Среди других удачных сцен – нервная лирика свидания героя и постатомной аборигенки и саркастический выход “вождя” племени в танго; и в том и в другом случае придуманные Кейхелем движения внятно прорисовывают характеры персонажей. Спектакль в целом получился искренним, исполненным с величайшим энтузиазмом и верой в свое дело. Музыка, созданная Константином Чистяковым специально для этой постановки, ясно прочерчивает и безумие пред-атомновоенного мира и жуть мира послевоенного. Для того, чтобы стать событием в масштабах страны, “Безмолвной весне” не хватает бескомпромиссности – в пластике Константин Кейхель ориентируется на Бориса Эйфмана и Иржи Килиана, людей великих, но сделавших себя еще в ХХ веке и уже “усвоенных” публикой. Но для труппы, что только приманивает к себе народ незнакомого с современным танцем города, это отличное начало.

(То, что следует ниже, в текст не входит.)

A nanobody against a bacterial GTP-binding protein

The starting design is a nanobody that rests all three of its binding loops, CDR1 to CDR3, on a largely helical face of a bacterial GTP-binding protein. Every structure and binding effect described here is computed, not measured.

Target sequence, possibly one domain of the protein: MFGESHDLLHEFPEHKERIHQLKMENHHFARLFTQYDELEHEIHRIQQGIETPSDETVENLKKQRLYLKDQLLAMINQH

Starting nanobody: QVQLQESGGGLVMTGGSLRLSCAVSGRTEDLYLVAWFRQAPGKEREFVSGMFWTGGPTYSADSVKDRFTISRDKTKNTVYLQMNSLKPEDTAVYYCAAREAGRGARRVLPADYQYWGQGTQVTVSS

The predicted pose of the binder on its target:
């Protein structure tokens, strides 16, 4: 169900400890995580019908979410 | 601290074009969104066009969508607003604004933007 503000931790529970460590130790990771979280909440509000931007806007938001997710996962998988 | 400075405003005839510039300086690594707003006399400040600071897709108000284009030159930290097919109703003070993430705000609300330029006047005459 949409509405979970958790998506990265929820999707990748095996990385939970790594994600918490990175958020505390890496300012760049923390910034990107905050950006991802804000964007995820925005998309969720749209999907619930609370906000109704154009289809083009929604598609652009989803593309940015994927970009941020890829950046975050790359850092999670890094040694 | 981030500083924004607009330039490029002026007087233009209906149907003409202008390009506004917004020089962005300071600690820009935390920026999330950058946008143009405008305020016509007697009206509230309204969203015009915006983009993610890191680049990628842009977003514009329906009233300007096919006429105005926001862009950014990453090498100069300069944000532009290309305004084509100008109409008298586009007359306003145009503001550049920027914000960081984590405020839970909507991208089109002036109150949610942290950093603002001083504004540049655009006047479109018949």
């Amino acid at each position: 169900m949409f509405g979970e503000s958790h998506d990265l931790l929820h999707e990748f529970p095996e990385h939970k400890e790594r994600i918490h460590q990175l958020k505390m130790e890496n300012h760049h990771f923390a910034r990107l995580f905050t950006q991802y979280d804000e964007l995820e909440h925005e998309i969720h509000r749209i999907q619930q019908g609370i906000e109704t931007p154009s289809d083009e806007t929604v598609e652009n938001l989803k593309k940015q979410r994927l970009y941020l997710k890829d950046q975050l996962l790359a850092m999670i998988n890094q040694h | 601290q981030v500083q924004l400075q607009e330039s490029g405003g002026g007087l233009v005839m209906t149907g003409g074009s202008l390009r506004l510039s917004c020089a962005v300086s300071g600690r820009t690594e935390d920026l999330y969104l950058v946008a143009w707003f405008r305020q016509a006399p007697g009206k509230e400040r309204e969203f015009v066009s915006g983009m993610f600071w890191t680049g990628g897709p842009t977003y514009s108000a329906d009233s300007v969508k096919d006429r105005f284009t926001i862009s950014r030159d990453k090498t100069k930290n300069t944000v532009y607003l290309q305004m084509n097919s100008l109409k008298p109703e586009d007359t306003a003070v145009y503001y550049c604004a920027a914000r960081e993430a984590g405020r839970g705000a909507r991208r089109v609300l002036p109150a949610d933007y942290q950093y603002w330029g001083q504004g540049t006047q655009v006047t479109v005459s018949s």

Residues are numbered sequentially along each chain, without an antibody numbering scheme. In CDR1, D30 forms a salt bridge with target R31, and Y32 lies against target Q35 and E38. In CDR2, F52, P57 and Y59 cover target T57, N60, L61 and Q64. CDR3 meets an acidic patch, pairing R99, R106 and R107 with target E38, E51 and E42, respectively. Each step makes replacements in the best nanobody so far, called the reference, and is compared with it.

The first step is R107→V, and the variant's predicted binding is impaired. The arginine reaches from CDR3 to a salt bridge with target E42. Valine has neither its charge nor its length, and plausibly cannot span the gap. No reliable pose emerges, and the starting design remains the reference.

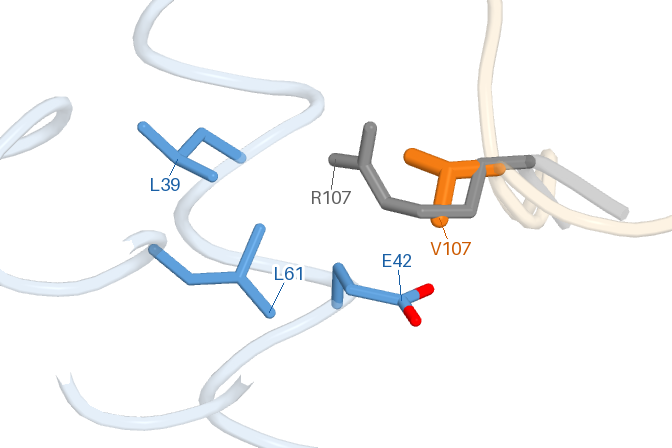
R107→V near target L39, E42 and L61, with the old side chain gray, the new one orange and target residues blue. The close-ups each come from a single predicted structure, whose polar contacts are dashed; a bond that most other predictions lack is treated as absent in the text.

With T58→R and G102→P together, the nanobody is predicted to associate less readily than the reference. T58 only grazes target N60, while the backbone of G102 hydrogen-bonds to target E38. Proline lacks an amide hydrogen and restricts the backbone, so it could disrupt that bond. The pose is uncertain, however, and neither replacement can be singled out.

Платоновский фестиваль, ставший одним из трех главных театральных фестивалей России, регулярно включает в свои программы гастроли первоклассных европейских танцтрупп, и в зале оперного театра в дни таких гастролей не сыщешь свободного места. Теперь воронежцам надо только поверить, что театр и в родном городе может выйти на этот же уровень, – и пойти вместе с ним по этой долгой и важной дороге.